What to produce >> Copy only what lies from the line containing "Asp25Glu overlaid on" through the line containing "Asp25Leu and Phe58Pro" in the entries below, keeping both end lines exact and dropping every picture.
(Provided data)
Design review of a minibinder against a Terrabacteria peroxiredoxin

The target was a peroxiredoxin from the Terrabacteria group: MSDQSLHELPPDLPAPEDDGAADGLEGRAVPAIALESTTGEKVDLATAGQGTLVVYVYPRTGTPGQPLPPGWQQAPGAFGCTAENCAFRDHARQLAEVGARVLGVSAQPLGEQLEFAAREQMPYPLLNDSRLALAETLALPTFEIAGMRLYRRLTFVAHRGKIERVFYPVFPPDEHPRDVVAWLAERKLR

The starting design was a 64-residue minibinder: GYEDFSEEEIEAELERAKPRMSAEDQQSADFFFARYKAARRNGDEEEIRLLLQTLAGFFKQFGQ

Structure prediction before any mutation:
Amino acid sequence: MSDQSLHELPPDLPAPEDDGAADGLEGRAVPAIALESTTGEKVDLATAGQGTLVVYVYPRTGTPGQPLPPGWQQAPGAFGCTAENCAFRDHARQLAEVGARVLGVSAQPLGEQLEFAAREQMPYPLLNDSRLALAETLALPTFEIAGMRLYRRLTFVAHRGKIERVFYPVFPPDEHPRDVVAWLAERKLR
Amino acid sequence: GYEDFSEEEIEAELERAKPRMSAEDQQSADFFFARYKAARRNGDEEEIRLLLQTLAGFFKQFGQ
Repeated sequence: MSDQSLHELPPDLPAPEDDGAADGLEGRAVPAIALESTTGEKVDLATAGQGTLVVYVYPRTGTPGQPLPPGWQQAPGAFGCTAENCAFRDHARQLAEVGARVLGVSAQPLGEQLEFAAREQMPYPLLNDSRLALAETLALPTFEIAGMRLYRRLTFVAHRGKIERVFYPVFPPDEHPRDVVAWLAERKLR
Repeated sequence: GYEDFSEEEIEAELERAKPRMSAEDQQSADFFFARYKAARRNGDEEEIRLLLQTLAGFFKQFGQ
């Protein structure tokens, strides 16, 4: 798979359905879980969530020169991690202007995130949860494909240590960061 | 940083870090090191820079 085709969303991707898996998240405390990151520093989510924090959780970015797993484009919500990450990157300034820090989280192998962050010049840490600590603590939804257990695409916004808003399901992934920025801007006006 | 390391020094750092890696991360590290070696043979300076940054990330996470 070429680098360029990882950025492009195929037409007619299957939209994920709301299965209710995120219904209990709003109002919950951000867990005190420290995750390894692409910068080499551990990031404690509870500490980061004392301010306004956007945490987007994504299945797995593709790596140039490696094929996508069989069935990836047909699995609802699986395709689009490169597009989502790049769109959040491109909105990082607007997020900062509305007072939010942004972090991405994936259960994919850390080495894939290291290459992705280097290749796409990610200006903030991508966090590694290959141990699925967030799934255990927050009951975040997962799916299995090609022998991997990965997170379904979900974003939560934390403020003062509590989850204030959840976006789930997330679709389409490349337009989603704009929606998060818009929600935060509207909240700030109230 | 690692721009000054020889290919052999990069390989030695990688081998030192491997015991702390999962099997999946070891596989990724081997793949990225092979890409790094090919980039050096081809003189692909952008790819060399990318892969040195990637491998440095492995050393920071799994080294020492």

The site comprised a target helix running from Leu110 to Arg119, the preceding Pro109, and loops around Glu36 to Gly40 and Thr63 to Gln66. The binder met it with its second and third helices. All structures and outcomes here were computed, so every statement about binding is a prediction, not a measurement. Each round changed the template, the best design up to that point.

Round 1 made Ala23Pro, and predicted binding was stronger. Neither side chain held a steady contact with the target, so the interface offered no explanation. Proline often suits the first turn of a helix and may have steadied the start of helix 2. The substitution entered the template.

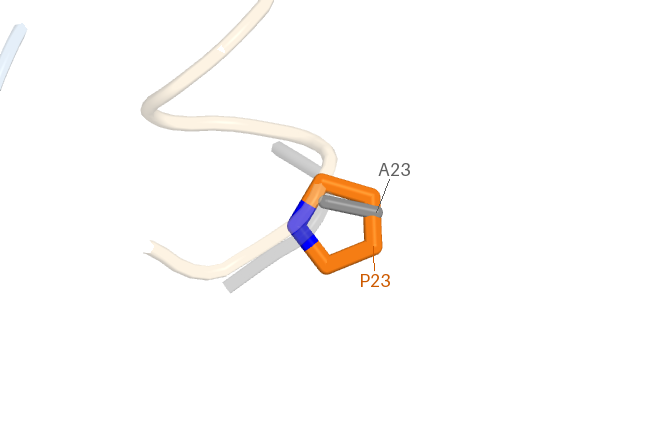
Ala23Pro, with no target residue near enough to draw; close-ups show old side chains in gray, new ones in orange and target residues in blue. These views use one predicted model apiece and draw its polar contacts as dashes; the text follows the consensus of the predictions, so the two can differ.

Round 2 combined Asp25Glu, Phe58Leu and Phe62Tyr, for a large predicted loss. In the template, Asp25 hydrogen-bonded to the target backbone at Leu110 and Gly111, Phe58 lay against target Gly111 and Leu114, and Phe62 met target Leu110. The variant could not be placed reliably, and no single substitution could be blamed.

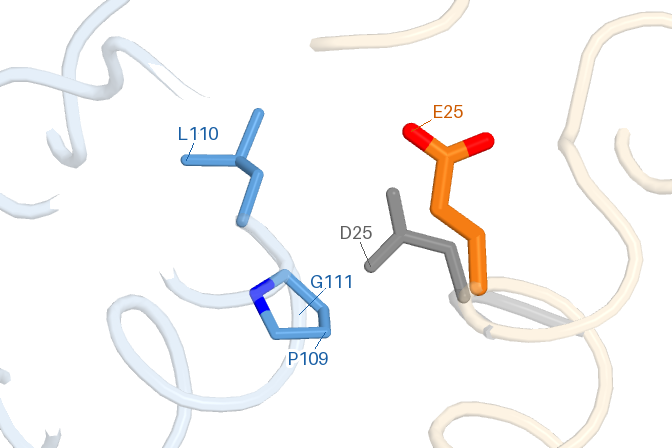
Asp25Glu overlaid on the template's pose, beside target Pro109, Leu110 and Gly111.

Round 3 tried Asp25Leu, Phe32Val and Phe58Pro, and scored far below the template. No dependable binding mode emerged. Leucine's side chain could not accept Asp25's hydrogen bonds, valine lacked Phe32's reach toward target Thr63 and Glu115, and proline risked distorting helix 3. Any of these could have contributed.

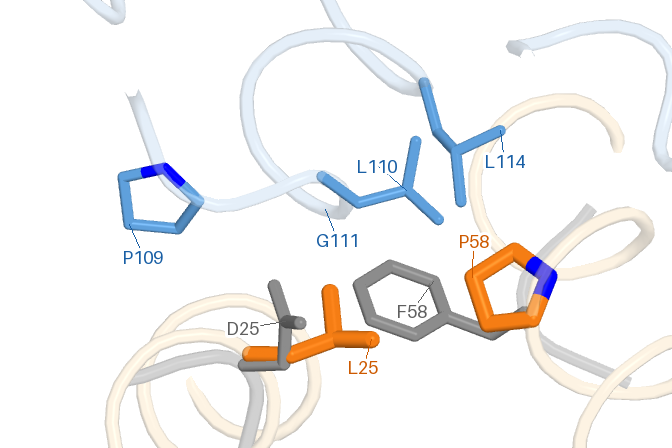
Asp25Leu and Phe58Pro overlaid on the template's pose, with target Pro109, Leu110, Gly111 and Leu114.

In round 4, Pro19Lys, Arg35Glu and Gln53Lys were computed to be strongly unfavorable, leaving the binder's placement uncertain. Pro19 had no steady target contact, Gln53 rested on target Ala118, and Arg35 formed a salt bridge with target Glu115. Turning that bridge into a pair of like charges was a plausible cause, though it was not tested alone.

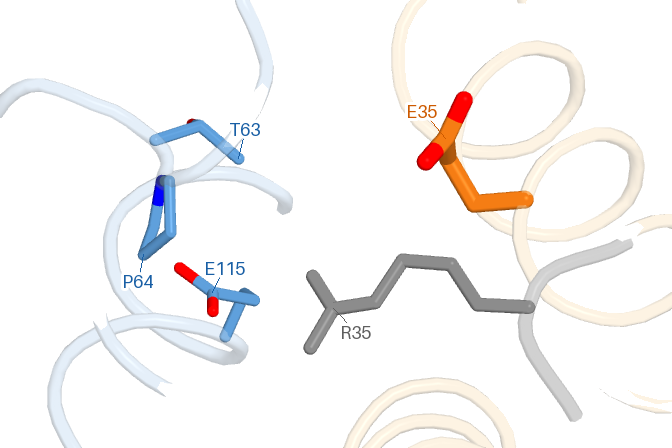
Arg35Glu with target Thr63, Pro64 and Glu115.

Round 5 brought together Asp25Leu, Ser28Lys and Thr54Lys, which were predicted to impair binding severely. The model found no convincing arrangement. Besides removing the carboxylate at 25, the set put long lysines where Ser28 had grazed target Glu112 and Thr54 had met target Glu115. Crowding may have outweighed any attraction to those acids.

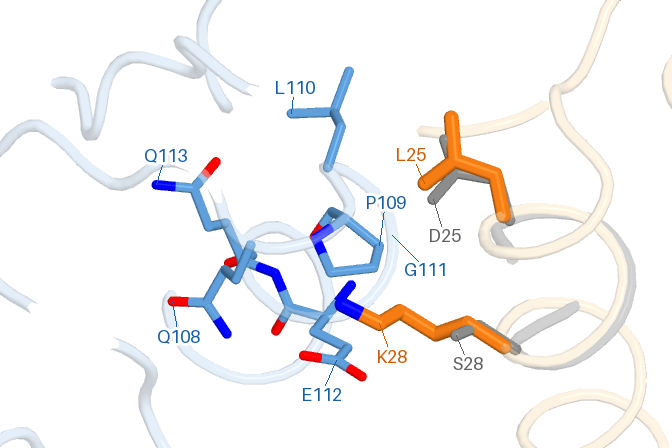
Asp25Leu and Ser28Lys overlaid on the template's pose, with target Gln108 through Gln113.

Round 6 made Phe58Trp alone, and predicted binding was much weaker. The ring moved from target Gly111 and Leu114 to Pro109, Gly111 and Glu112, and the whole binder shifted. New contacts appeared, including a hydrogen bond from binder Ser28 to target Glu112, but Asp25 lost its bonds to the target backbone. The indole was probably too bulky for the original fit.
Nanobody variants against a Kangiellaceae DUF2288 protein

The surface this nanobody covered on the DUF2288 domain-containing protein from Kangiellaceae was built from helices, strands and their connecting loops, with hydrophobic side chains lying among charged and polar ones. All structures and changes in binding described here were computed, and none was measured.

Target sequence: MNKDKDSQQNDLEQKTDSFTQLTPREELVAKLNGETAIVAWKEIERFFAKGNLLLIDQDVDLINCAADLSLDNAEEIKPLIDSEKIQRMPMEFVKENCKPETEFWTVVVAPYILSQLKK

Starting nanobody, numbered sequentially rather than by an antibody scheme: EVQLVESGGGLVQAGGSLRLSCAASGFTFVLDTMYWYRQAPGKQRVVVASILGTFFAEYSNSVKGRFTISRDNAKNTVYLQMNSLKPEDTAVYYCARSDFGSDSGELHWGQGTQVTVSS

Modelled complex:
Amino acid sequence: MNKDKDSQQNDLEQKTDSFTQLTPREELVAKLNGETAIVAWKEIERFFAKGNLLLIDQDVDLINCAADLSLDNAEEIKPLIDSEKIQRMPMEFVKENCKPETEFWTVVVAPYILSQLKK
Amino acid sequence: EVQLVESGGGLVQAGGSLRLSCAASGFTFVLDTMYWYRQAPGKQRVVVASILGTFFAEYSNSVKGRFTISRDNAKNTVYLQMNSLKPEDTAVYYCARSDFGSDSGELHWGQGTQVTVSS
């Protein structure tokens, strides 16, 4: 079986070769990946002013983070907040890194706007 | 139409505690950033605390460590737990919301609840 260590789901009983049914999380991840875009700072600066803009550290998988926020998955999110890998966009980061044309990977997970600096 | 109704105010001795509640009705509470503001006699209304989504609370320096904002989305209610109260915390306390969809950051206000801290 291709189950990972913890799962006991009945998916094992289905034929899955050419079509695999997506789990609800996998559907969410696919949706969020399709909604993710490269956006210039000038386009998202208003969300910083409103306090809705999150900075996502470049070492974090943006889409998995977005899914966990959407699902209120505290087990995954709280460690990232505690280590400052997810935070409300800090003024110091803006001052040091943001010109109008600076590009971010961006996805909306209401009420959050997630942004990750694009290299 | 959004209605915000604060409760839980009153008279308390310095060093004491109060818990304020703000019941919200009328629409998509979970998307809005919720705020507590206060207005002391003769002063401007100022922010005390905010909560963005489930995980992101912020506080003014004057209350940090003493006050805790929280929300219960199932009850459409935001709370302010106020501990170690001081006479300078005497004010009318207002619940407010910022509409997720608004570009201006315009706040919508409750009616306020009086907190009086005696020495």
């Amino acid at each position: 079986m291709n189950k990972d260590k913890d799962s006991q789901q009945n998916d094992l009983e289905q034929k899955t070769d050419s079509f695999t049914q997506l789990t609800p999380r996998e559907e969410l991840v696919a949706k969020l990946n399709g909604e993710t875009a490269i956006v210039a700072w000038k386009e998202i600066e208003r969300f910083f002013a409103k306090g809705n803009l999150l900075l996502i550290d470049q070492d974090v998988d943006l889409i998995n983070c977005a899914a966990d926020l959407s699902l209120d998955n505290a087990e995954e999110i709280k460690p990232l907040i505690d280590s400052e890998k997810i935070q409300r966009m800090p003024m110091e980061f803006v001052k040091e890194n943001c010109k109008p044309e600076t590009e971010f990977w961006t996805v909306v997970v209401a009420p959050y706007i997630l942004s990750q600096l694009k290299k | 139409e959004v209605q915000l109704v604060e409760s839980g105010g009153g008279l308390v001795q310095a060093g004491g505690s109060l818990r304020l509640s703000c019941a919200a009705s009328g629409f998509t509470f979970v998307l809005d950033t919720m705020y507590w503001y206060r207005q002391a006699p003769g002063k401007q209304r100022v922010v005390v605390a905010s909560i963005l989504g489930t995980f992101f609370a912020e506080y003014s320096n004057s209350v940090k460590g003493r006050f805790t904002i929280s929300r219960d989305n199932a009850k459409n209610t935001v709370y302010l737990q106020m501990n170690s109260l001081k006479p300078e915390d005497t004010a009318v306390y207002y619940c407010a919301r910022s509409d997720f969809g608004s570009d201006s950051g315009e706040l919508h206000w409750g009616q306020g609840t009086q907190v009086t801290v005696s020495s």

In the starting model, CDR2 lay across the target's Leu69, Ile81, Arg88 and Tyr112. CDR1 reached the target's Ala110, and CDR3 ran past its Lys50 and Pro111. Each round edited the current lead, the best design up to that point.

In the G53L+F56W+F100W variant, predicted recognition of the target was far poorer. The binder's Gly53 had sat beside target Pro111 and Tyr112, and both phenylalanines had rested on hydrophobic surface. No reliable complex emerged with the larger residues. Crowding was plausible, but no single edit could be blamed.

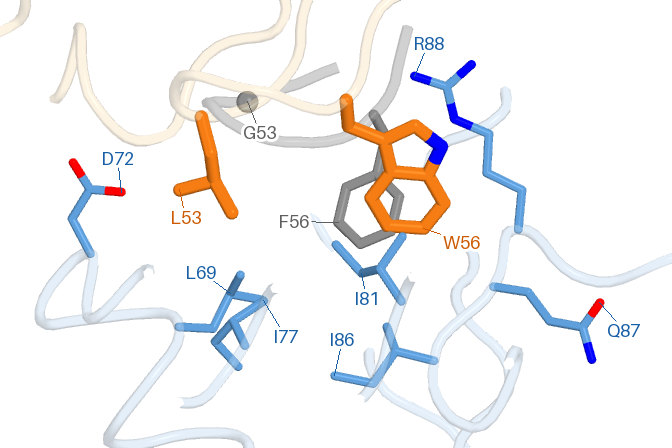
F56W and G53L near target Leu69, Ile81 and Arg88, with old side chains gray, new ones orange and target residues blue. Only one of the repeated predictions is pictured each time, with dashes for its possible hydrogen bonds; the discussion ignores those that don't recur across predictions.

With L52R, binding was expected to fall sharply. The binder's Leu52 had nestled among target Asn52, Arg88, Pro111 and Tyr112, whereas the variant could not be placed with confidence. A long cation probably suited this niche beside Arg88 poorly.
(End Provided data)
Task result >>
Asp25Glu overlaid on the template's pose, beside target Pro109, Leu110 and Gly111.

Round 3 tried Asp25Leu, Phe32Val and Phe58Pro, and scored far below the template. No dependable binding mode emerged. Leucine's side chain could not accept Asp25's hydrogen bonds, valine lacked Phe32's reach toward target Thr63 and Glu115, and proline risked distorting helix 3. Any of these could have contributed.

Asp25Leu and Phe58Pro overlaid on the template's pose, with target Pro109, Leu110, Gly111 and Leu114.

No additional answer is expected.